Polarización adulta, conversaciones infantiles
Votamos desde la sensación de amenaza, desde la pertenencia emocional y desde una narrativa en que el adversario deja de ser legítimo

La última elección presidencial en Chile dejó una imagen elocuente: el país pasó a segunda vuelta con dos candidatos ubicados en los extremos del espectro político que, más preocupante aún, plantean discursos que nos dividen como sociedad. La hostilidad parece estar a la orden del día en esta época de elecciones, y los discursos muestran visiones dicotómicas entre grupos, fragmentándonos como sociedad.
Pero las cosas nunca son tan simples. Desde la psicología social sabemos que las personas tendemos a buscar certezas cuando experimentamos incertidumbre, amenaza o frustración, y eso muchas veces nos lleva a cometer errores y sesgos en nuestro razonamiento. Es más, se ha visto que cuando nos apegamos identitariamente a etiquetas ideológicas (como la división entre izquierdas y derechas), tenemos más tendencia a ver a las personas del partido contrario negativamente. La polarización ya no es solo ideológica: es afectiva, cotidiana, íntima. Lo dicen los datos, lo muestran las calles y lo viven las familias. En contextos de polarización afectiva, parece que ponemos en juego nuestra identidad más que nuestros argumentos.

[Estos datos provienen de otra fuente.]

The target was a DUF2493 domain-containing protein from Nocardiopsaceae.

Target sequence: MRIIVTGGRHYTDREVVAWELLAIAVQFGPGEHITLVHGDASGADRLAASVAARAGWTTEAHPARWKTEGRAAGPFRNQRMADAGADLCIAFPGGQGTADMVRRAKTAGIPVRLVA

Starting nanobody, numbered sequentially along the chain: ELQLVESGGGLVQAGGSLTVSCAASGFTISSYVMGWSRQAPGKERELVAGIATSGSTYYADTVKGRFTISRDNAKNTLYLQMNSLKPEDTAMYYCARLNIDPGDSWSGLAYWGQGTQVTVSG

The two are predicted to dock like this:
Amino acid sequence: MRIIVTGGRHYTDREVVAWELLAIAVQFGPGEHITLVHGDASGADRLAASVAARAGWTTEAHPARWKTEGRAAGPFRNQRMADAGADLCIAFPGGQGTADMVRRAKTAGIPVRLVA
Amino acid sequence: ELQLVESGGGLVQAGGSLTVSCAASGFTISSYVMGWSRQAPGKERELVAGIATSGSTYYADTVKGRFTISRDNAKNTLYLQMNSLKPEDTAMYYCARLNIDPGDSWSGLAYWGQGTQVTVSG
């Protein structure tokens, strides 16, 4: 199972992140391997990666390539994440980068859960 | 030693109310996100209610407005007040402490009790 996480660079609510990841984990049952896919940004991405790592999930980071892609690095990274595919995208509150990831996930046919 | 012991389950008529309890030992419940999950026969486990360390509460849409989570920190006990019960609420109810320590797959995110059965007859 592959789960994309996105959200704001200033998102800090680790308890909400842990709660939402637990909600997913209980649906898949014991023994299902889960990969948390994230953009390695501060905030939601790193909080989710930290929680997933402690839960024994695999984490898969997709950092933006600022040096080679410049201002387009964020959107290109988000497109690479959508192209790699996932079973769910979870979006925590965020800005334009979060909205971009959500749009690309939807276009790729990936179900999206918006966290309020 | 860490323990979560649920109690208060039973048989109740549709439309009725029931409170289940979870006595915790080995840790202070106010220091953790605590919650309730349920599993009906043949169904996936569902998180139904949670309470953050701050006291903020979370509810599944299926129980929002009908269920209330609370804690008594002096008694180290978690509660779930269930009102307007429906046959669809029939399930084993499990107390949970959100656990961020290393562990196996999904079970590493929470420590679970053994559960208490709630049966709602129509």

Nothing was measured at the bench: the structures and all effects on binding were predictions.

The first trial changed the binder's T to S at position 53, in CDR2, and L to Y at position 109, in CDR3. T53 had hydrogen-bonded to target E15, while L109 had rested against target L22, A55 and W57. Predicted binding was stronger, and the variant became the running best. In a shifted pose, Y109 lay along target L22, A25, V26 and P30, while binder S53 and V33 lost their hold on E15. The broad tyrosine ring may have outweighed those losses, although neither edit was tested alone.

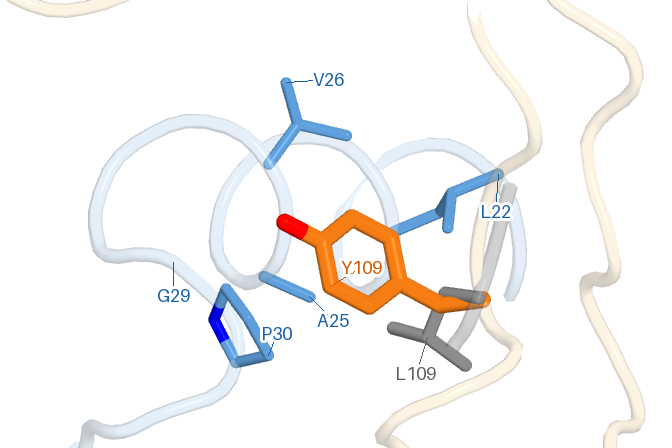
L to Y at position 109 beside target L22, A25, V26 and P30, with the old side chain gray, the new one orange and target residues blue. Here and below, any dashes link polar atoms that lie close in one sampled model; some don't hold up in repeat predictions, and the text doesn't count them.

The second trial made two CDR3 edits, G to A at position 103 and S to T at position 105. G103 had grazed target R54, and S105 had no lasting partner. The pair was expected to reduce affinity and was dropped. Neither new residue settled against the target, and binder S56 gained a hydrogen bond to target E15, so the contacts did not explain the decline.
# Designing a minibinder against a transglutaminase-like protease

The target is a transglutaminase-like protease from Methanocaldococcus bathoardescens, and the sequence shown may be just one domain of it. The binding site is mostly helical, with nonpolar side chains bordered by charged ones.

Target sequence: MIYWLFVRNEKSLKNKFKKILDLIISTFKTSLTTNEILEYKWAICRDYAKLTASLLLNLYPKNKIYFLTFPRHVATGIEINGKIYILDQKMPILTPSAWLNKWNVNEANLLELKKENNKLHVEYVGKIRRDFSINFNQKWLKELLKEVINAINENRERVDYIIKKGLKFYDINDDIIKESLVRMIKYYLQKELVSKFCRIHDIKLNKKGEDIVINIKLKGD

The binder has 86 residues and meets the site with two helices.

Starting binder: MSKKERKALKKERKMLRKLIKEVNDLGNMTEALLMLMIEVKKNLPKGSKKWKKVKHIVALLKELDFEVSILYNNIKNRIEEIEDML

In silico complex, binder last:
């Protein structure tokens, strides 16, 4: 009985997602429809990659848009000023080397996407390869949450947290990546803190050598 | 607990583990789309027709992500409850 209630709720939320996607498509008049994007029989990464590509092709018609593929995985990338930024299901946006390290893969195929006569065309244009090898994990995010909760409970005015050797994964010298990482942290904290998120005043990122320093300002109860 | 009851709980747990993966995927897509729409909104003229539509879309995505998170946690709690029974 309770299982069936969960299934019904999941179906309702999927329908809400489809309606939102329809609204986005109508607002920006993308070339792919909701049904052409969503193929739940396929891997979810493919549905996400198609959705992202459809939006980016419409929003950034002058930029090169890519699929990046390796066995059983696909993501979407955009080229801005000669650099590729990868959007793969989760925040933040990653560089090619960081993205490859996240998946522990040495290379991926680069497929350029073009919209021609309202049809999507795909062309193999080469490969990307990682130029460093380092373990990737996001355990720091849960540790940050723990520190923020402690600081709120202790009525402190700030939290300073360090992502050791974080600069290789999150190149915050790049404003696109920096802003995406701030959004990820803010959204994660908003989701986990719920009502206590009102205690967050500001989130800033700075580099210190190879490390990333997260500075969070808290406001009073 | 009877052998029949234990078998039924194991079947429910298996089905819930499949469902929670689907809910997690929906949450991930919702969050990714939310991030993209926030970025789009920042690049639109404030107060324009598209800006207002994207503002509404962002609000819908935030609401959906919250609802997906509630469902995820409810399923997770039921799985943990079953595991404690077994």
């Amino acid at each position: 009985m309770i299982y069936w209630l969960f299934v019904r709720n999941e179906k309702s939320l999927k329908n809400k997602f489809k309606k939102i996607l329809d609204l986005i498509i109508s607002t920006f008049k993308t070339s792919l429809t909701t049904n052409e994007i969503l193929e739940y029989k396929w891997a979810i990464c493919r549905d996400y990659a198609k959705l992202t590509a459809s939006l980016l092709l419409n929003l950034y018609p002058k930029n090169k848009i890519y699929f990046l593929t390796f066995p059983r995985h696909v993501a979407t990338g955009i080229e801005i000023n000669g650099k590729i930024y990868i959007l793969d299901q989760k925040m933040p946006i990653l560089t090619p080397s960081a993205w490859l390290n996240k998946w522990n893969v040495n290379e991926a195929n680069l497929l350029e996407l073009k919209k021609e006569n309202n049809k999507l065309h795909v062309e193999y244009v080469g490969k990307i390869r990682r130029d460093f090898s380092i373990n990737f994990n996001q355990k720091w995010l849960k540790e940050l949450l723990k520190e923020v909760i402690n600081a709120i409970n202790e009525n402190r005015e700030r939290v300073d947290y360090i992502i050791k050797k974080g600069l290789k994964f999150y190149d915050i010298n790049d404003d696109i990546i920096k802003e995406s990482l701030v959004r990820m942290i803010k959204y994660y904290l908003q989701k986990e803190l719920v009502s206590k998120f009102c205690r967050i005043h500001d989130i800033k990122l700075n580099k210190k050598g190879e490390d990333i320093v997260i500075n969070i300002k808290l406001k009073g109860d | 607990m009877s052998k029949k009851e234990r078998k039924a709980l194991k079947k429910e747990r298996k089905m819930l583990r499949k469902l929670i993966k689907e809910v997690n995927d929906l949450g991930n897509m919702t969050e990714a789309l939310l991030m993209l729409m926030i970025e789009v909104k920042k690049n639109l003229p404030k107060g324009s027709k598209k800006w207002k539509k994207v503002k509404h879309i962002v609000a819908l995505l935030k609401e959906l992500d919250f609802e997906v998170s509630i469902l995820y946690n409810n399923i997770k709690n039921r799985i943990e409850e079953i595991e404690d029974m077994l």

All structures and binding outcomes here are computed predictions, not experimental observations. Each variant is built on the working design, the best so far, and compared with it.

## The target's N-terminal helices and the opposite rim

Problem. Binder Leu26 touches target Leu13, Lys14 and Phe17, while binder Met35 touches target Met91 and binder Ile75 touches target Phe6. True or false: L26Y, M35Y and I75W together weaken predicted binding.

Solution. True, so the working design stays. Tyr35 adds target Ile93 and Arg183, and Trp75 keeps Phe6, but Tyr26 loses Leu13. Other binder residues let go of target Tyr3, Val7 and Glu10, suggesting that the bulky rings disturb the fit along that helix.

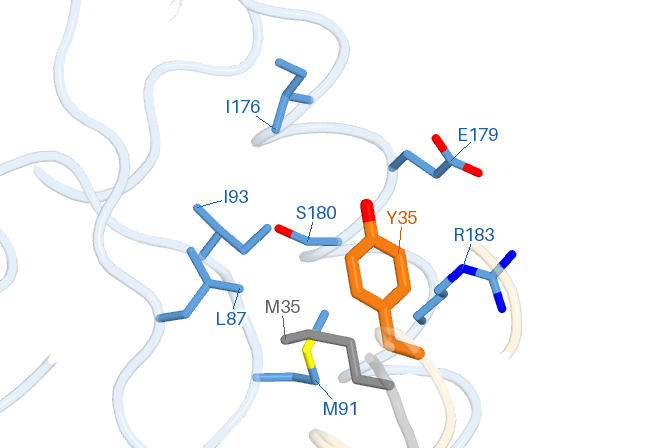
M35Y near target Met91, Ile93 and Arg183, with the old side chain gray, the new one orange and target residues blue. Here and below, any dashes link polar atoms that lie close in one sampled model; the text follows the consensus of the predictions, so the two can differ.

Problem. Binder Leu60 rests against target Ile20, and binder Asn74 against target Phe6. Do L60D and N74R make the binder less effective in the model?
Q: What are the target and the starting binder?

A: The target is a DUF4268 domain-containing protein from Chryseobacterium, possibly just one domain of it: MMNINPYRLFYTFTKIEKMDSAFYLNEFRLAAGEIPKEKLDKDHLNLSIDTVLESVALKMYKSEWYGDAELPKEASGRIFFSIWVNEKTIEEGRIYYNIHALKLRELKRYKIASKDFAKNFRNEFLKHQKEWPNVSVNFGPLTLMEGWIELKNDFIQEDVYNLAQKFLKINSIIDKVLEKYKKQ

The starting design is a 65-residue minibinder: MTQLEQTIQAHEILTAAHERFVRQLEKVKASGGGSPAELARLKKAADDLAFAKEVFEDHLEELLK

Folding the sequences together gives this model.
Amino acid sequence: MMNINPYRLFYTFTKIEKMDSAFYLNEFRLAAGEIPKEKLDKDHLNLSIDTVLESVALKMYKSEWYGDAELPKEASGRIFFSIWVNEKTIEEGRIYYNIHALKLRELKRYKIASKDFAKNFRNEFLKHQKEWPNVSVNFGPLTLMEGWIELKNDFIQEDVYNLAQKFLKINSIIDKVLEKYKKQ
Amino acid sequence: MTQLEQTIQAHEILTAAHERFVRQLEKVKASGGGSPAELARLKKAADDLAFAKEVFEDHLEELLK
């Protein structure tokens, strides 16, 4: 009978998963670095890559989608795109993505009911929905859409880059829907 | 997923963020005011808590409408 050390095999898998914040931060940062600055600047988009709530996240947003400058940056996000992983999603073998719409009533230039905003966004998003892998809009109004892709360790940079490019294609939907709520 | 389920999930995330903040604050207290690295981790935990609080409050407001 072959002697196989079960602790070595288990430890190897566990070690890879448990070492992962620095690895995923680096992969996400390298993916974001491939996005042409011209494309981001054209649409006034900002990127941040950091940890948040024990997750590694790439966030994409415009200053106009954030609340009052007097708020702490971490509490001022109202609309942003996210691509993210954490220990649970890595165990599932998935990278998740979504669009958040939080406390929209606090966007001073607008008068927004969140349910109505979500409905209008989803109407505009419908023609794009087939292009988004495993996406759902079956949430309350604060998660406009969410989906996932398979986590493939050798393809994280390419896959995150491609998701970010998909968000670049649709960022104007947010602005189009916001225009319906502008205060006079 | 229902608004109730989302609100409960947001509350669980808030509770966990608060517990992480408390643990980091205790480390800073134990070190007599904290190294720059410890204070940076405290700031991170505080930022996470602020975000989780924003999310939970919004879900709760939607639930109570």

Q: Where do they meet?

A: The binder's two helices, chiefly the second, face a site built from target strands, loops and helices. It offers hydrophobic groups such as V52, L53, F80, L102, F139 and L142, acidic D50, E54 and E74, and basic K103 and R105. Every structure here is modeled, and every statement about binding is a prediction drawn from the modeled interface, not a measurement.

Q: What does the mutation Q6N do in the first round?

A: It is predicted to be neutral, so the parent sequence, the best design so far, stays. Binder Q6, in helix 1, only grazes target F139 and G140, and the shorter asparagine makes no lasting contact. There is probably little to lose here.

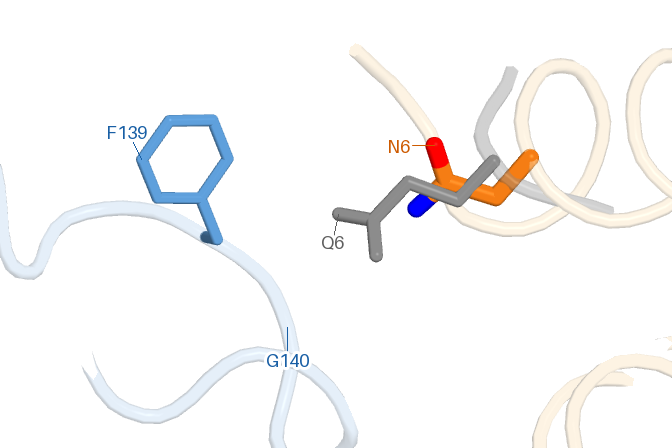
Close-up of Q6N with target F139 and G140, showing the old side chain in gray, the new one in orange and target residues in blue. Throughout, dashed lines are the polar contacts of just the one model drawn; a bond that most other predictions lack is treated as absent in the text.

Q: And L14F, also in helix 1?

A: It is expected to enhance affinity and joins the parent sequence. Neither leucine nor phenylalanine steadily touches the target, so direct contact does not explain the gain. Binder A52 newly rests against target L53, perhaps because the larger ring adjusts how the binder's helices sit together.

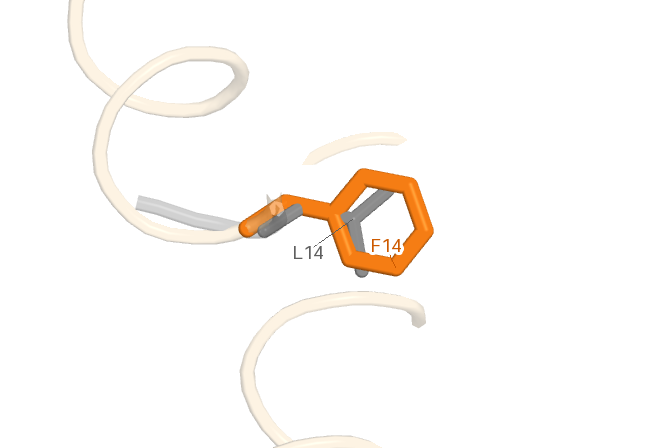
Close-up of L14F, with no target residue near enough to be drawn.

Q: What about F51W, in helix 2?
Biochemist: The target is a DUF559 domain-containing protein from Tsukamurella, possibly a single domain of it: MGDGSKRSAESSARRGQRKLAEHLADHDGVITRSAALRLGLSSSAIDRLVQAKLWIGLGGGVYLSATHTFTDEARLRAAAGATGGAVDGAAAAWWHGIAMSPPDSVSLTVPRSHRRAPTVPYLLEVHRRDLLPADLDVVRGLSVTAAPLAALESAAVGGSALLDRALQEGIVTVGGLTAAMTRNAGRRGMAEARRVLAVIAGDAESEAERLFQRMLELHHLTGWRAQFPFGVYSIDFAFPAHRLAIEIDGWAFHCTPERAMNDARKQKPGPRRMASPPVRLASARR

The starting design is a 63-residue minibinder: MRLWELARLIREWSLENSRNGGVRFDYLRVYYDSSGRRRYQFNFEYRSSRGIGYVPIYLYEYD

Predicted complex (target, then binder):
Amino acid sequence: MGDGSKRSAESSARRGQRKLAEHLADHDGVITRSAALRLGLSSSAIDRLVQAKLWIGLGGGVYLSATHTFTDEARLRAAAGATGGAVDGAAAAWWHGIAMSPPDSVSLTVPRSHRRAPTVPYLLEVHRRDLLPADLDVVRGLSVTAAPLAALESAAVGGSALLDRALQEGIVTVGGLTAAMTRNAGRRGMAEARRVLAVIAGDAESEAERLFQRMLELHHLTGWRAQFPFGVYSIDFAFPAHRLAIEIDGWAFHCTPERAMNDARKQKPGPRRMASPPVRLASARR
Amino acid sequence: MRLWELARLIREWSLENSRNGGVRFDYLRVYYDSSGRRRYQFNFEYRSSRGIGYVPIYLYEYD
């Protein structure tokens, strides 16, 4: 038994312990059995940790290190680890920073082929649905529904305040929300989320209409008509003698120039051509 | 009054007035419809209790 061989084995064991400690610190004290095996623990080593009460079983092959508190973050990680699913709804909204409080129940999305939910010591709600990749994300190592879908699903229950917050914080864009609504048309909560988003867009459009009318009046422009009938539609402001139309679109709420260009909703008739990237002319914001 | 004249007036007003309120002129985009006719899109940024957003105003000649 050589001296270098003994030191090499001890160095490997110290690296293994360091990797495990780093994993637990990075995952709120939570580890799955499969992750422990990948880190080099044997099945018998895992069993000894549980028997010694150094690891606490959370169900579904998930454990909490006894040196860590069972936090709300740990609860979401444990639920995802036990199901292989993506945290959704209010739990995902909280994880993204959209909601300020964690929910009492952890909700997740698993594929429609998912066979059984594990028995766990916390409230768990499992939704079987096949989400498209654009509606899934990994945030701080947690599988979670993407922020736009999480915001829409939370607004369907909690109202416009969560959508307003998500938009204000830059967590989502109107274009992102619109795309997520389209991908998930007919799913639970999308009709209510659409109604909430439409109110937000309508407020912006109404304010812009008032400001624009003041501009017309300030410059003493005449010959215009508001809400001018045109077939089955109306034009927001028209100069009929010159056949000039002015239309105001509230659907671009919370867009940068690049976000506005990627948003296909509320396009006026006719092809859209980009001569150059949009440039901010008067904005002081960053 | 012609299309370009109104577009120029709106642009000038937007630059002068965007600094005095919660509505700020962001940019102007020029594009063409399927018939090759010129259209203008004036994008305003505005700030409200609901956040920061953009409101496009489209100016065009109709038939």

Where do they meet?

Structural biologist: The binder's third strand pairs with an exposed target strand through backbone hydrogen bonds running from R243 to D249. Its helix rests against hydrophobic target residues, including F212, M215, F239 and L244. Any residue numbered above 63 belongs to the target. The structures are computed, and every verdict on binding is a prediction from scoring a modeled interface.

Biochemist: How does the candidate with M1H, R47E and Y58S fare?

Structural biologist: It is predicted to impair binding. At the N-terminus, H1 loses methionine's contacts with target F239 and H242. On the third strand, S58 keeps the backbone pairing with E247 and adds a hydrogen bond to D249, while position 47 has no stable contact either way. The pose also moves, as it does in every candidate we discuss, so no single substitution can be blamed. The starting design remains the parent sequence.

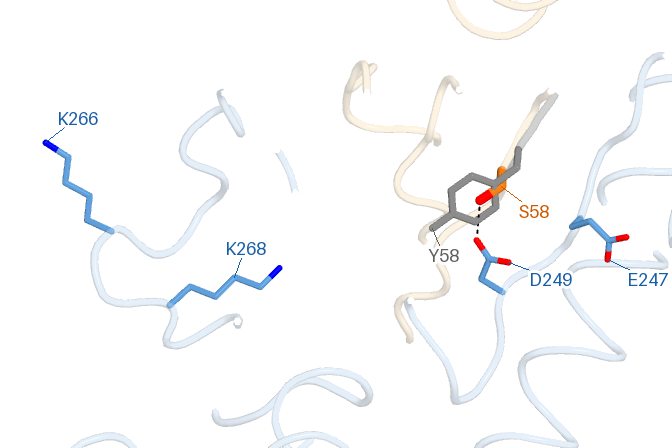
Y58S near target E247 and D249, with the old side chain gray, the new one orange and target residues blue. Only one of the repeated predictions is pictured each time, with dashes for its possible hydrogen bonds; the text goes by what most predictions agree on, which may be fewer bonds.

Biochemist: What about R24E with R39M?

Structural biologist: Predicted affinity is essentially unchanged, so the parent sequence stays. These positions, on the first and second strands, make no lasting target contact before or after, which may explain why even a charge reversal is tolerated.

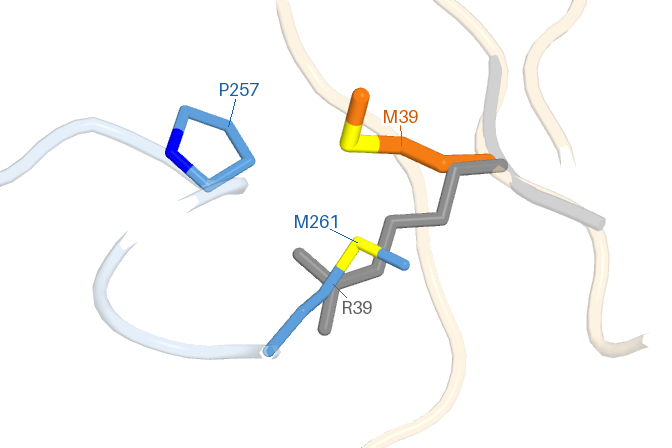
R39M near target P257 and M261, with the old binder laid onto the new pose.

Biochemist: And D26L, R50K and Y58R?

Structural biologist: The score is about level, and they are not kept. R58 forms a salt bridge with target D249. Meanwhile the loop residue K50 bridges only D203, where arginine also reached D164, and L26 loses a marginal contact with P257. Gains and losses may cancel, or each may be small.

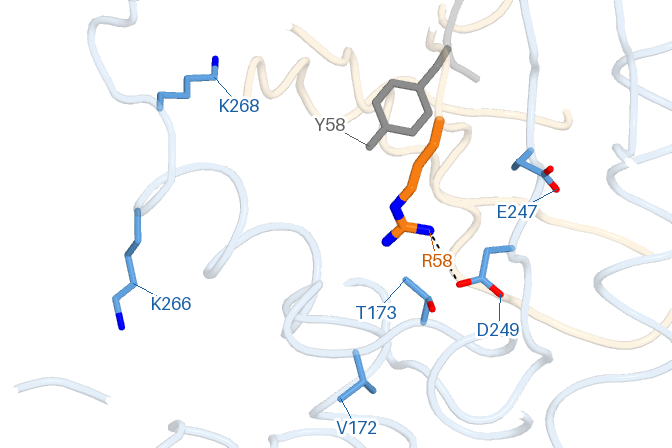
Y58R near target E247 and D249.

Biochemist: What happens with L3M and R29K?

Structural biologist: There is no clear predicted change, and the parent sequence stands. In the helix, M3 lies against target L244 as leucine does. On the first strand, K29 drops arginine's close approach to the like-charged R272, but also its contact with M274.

En esos escenarios, los discursos extremos resultan más atractivos porque simplifican un mundo complejo, ofrecen explicaciones claras y prometen cambios rápidos, incluso a costa de dividirnos poniendo en juego nuestra —ya débil— cohesión social. La política, que tradicionalmente buscaba acuerdos, se ha transformado en un espacio donde las emociones pesan más que los argumentos. Hoy vemos rabia canalizada como identidad, desconfianza convertida en pertenencia y miedo interpretado como orientación electoral.
Los estudios recientes —como el del Laboratorio de Encuestas y Análisis Social de la Universidad Adolfo Ibáñez— muestran que la ciudadanía se siente más lejana del centro, más desconfiada del otro y más dispuesta a interpretar la política como confrontación. No votamos solo por programas: votamos también desde la sensación de amenaza, desde la pertenencia emocional y desde una narrativa en que el adversario deja de ser legítimo. Esa combinación abre la puerta a candidatos con propuestas más radicales que, a costa de ofrecer certezas y pocos matices, profundizan las tensiones sociales en nuestro país profundamente desigual.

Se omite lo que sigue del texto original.